◆ Exercise
Copy out exactly the stretch of the listing below that begins at the line containing "## Step 1: position 52" and ends at the line containing "# Design review: a", and copy nothing outside it.

══ Exercise data ══

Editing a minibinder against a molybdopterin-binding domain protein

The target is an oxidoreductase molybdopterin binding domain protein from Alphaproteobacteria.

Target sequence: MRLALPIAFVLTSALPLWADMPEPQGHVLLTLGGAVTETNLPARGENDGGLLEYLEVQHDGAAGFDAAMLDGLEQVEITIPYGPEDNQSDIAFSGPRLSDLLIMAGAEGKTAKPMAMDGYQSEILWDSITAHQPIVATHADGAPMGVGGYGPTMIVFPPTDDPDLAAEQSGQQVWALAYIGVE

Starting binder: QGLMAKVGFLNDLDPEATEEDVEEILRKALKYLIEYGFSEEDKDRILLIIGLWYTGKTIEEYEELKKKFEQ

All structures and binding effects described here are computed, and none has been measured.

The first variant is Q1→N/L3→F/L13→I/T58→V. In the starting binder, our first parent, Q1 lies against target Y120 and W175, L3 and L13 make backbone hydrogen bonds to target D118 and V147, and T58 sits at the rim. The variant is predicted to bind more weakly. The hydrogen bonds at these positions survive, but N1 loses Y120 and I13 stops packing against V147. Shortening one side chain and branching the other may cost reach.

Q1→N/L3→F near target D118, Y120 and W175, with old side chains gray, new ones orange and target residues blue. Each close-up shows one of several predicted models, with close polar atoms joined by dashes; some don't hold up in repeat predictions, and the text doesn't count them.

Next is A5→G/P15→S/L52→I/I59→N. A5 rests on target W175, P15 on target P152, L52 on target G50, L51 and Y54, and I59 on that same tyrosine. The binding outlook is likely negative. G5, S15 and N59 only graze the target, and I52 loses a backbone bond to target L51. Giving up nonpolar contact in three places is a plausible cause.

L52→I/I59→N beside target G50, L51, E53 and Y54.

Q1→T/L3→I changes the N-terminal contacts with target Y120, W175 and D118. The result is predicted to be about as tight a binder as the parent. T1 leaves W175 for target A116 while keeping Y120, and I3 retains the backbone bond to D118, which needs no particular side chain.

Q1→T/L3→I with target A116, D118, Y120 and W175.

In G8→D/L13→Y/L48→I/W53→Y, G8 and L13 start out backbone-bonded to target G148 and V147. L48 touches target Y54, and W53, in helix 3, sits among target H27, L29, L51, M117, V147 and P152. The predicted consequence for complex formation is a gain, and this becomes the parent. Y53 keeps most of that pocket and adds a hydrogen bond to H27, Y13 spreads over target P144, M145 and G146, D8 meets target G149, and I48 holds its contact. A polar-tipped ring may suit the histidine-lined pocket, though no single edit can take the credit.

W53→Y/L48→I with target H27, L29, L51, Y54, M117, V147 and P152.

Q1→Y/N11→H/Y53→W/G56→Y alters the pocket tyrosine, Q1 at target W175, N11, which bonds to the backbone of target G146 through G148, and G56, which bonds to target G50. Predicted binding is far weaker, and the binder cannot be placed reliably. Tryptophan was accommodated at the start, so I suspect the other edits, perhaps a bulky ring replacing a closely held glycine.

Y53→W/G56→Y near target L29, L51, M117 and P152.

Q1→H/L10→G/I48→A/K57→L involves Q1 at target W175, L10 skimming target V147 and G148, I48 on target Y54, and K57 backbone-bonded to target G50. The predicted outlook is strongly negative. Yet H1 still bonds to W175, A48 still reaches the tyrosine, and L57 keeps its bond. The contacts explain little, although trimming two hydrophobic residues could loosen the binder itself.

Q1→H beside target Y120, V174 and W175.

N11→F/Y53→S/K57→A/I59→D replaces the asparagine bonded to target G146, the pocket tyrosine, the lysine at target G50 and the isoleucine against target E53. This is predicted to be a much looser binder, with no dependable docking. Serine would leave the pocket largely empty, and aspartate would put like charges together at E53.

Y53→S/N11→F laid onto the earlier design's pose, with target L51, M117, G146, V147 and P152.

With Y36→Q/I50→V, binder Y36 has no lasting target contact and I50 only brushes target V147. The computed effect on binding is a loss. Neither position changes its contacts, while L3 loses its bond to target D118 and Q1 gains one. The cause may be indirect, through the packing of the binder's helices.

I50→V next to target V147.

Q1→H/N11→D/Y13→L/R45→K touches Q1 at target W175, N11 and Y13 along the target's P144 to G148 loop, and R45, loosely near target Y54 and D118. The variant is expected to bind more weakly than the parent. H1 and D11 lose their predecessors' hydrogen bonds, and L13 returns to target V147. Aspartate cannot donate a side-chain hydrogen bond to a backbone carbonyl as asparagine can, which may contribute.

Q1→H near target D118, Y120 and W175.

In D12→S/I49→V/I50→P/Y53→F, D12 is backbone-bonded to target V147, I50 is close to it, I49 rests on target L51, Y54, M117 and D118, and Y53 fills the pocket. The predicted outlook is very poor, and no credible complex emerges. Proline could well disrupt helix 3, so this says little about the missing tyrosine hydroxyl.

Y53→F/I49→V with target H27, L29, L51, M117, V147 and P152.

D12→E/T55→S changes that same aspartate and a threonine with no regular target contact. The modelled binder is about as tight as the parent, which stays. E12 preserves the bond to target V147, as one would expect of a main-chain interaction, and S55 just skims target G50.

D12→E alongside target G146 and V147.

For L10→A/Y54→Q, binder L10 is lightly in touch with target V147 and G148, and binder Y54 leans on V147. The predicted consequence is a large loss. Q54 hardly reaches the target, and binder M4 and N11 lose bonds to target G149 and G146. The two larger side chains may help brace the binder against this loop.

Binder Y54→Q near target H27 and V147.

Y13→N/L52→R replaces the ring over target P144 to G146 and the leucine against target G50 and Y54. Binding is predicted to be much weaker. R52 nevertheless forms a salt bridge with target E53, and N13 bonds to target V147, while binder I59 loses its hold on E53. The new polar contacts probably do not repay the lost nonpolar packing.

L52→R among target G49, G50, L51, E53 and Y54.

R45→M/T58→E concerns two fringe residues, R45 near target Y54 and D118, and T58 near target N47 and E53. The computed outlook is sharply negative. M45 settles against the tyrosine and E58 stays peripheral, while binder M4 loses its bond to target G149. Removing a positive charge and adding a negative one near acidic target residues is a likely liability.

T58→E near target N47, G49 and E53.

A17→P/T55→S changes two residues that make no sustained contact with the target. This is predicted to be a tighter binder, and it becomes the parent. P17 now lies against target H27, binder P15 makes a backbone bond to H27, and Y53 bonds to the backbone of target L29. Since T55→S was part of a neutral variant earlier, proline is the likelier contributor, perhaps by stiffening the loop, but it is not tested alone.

═══
══ Exercise data ══

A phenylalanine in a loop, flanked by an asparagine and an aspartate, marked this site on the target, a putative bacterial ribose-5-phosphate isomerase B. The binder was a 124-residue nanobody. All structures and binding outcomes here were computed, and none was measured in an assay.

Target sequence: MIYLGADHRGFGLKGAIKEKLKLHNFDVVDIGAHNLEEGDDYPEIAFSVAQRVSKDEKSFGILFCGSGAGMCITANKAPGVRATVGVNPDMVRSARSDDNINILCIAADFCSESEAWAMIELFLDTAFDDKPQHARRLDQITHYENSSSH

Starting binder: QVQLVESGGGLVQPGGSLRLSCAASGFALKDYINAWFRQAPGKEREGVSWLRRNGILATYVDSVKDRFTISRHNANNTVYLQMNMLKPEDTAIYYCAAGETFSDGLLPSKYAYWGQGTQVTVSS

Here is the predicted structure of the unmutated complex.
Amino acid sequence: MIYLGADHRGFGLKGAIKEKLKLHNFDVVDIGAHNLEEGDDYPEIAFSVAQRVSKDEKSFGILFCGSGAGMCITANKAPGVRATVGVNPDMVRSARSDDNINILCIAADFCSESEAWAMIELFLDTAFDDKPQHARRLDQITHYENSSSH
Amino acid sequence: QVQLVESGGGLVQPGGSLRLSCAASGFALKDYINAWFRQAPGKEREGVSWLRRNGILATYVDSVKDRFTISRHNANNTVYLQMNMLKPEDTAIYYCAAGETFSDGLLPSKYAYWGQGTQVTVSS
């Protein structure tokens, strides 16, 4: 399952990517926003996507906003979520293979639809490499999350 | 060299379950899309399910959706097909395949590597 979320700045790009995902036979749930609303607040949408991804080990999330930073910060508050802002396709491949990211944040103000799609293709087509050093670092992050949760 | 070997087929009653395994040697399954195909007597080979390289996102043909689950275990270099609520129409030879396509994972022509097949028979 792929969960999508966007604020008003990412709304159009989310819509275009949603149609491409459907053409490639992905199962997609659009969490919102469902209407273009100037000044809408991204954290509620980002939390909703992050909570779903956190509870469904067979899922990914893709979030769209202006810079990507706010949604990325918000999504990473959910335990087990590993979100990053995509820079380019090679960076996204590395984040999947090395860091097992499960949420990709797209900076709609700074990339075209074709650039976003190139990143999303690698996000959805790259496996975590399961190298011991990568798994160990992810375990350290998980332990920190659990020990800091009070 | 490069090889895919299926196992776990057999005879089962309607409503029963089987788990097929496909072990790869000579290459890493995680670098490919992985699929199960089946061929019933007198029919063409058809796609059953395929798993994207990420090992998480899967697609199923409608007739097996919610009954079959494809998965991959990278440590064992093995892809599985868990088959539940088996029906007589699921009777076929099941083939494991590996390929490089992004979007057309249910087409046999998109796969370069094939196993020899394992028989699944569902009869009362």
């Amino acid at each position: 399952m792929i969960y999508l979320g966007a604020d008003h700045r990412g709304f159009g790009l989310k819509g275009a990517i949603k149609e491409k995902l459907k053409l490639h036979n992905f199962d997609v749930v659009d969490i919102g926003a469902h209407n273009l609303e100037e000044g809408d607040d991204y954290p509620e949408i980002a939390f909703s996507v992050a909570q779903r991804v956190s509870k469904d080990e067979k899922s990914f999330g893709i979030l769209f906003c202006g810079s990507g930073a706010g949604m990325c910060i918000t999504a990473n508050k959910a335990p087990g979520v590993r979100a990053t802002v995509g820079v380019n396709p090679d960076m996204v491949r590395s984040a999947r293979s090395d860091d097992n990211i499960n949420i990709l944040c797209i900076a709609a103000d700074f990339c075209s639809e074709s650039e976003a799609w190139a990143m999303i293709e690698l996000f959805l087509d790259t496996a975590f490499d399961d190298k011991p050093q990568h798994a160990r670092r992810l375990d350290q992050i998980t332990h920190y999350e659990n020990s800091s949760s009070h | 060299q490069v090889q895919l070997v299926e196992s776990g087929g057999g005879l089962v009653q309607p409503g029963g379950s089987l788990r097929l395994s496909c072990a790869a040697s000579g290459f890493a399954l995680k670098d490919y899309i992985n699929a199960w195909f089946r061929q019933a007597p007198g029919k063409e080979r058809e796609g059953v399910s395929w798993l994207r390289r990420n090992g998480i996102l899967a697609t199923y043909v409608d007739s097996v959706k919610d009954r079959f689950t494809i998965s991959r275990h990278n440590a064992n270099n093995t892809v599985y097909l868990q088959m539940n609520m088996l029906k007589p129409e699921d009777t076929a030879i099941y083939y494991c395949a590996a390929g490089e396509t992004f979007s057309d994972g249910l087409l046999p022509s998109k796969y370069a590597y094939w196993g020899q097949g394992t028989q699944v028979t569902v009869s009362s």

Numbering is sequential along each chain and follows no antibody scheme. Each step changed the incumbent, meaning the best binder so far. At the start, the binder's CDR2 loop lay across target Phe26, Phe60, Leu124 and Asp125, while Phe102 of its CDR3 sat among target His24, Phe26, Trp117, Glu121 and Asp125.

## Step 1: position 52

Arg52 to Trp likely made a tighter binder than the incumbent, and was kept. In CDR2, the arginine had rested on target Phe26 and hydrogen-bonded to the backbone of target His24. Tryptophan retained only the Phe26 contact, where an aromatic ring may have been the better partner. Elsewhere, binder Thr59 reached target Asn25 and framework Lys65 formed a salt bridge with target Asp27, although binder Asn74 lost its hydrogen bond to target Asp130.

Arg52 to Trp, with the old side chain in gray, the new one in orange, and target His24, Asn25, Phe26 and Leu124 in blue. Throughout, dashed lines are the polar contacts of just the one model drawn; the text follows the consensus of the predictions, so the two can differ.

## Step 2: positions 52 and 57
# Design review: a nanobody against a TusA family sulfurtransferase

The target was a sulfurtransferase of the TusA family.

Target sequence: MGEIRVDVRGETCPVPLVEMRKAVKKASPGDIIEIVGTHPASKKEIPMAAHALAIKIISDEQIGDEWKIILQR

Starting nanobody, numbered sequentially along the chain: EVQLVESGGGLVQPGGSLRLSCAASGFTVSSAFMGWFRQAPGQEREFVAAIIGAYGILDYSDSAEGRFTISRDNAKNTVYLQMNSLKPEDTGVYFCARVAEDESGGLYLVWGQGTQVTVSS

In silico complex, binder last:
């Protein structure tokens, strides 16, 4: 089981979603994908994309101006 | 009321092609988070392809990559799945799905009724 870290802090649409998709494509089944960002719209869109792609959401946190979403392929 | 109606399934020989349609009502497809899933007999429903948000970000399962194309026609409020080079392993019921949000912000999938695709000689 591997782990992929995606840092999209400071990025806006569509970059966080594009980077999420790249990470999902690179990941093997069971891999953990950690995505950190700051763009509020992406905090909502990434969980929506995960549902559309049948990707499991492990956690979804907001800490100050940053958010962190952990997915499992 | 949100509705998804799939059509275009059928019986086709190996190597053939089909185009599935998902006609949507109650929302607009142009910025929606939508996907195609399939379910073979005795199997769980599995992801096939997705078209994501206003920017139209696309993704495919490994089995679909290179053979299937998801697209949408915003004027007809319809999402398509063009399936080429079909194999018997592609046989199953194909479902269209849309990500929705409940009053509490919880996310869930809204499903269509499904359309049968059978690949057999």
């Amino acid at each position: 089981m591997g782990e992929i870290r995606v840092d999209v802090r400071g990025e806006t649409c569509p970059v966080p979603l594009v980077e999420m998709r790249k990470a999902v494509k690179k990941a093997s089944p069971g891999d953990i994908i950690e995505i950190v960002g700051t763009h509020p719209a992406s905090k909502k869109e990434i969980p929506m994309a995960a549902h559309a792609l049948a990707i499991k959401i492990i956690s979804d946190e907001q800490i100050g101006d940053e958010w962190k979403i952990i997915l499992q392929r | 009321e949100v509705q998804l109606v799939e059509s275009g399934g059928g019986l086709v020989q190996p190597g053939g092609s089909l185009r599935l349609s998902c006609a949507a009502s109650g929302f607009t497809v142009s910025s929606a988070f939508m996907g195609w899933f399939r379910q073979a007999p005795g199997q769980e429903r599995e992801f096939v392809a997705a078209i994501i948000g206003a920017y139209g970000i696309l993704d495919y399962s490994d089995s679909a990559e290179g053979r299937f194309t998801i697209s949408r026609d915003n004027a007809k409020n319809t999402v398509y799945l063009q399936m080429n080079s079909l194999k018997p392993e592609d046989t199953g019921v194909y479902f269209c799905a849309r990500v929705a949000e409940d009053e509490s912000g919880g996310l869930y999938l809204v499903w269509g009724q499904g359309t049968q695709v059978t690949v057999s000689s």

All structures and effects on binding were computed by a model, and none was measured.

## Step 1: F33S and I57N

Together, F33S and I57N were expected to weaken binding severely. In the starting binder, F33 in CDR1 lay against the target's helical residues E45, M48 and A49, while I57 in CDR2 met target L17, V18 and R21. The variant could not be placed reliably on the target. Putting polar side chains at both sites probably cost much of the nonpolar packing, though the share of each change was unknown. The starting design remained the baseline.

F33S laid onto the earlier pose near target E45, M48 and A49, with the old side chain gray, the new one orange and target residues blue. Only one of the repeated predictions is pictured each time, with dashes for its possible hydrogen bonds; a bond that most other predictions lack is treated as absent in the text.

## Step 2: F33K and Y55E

═══

◆ Task result
## Step 1: position 52

Arg52 to Trp likely made a tighter binder than the incumbent, and was kept. In CDR2, the arginine had rested on target Phe26 and hydrogen-bonded to the backbone of target His24. Tryptophan retained only the Phe26 contact, where an aromatic ring may have been the better partner. Elsewhere, binder Thr59 reached target Asn25 and framework Lys65 formed a salt bridge with target Asp27, although binder Asn74 lost its hydrogen bond to target Asp130.

Arg52 to Trp, with the old side chain in gray, the new one in orange, and target His24, Asn25, Phe26 and Leu124 in blue. Throughout, dashed lines are the polar contacts of just the one model drawn; the text follows the consensus of the predictions, so the two can differ.

## Step 2: positions 52 and 57
# Design review: a nanobody against a TusA family sulfurtransferase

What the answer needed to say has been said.